Появился блокнот. Подписали. Без слов. Без рукопожатий. – достал флягу. Глоток коньяка. Один. Второй. Глотал медленно. Без гримасы. Генри на секунду посмотрел в окно, за которым шёл дождь, и сказал:

– Отправить к ночи. Пусть охрана не здоровается. Пусть смотрит в землю.

Он не объяснял. Он не объяснял больше ничего, никогда.

Во вторник его привезли к пабу «The Bitter Swan» – месту, где из- под барной стойки вынимали не пиво, а свертки с бумагами, золото, ключи. Внизу, за деревянной лестницей, располагалась тайная комната с каменными стенами.

– Вы – новый голос Арчибальда? – спросил кто- то в очках и бархатном жилете.

– Я – его отсутствие, сэр, – закурив ответил Генри, не поднимая глаз.

Здесь передавались долги. Здесь решались вопросы фамилий и позора. Генри смотрел, как старик в трости подписывает отказ от имущества. И не дрогнул, когда тот заплакал.

Среда прошла в мастерской на чердаке антикварного магазина, где под покрывалами лежали стволы в кожаных футлярах. Девушка в перчатках – синих, из ткани для оперы – демонстрировала оружие. Генри сидел на кожаном стуле, и, когда один из молодых людей засмеялся, он молча вытащил сигарету.
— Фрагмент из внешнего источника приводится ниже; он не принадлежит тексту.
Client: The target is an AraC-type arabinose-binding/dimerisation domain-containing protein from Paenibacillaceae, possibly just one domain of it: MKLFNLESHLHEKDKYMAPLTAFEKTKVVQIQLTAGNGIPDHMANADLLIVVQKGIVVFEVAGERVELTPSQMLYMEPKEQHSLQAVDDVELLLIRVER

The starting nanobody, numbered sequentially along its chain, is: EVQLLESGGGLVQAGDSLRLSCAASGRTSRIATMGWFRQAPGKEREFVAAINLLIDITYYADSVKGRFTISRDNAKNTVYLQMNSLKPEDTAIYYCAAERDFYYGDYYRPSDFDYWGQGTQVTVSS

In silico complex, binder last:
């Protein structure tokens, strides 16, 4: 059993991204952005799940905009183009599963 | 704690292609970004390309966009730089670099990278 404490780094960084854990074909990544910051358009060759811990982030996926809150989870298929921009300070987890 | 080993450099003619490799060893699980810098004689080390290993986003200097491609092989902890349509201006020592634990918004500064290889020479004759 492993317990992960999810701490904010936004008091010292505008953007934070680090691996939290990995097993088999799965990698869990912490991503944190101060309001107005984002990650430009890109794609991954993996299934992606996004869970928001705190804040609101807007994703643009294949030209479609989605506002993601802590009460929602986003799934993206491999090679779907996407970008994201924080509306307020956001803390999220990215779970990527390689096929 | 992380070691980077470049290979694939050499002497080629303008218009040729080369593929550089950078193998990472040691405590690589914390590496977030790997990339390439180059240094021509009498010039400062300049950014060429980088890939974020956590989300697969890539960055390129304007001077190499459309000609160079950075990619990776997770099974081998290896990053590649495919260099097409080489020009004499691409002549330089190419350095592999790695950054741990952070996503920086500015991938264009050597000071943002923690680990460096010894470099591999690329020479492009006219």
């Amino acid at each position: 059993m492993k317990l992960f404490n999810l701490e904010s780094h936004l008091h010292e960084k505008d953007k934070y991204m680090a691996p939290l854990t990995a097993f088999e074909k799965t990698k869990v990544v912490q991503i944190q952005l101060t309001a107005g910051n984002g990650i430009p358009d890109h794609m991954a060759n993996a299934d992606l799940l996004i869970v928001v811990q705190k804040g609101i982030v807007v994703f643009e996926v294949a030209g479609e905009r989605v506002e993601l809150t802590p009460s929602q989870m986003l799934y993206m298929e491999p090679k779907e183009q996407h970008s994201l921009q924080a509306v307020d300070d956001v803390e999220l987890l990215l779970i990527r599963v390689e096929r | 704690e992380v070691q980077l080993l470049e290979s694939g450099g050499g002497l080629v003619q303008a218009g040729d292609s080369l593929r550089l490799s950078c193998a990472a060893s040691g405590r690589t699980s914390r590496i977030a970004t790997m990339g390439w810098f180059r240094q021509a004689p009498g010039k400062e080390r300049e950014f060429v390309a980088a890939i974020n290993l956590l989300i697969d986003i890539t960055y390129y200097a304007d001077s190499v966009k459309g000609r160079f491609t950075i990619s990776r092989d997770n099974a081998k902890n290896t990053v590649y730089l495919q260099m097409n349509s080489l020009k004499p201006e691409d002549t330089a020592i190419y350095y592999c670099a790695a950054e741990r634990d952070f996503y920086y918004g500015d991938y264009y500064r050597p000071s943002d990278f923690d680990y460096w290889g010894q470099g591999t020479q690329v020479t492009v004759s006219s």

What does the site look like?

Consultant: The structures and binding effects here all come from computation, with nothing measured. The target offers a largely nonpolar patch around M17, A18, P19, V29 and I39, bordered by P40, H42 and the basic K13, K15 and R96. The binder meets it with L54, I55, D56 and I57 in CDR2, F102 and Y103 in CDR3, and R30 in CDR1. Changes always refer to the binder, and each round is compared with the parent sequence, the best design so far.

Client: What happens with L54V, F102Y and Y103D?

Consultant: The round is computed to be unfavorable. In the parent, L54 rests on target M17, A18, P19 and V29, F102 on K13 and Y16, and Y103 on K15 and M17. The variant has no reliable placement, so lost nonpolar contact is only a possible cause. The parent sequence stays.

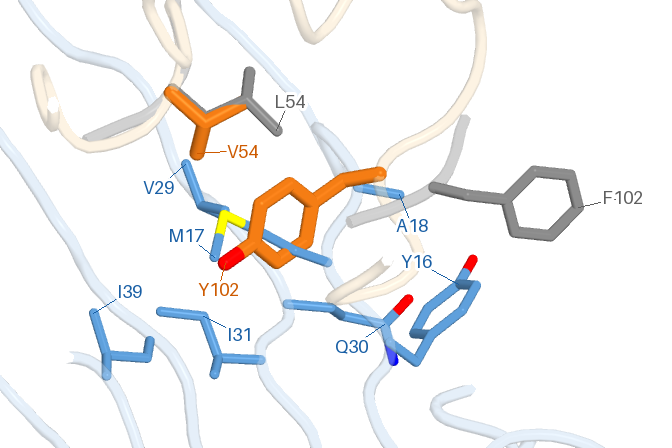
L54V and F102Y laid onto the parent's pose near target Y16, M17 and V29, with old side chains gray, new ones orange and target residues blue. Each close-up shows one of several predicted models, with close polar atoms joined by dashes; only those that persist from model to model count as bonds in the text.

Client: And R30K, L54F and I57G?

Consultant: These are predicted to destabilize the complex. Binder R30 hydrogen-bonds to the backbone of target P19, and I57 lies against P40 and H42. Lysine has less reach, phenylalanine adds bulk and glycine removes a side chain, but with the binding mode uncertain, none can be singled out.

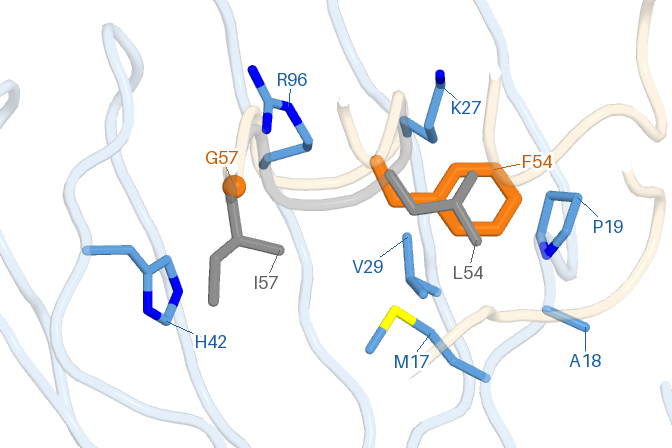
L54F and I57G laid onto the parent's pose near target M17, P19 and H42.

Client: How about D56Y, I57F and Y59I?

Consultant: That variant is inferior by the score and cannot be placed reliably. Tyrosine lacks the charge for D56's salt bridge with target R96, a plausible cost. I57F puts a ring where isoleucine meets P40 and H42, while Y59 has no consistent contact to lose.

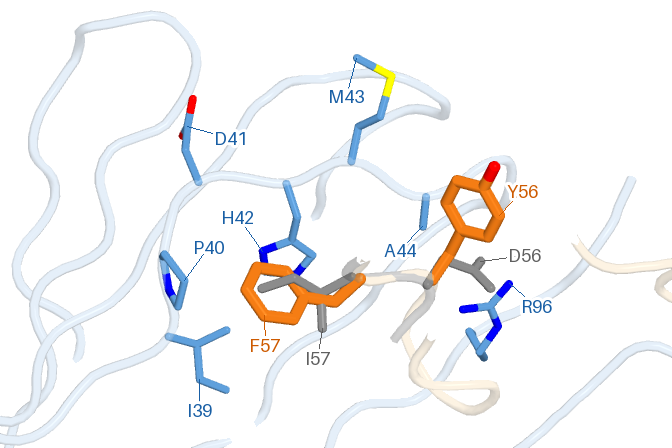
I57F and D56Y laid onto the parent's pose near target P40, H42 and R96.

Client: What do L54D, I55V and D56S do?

Щелчок. Пламя. Затяжка. Выдыхая дым он сказал:

– Сэр, если в этом что- то смешное – мы, должно быть, принесли не тот товар.

Слова шли вместе с дымом – и исчезали также. Смех прекратился. Генри посмотрел на часы. Ровно семь.

Четверг

Генри. Ты где- то, где я не могу дотянуться. Я пыталась – ты знаешь. Я читала нашу книгу вслух, как будто ты услышишь. Молча. Пожалуйста, ответь. Просто… просто «да». Или «нет». Я подстроюсь. Но скажи хоть что- то.

А.

Он не прочитал его сразу, только вечером. Аккуратно сложил и сжёг.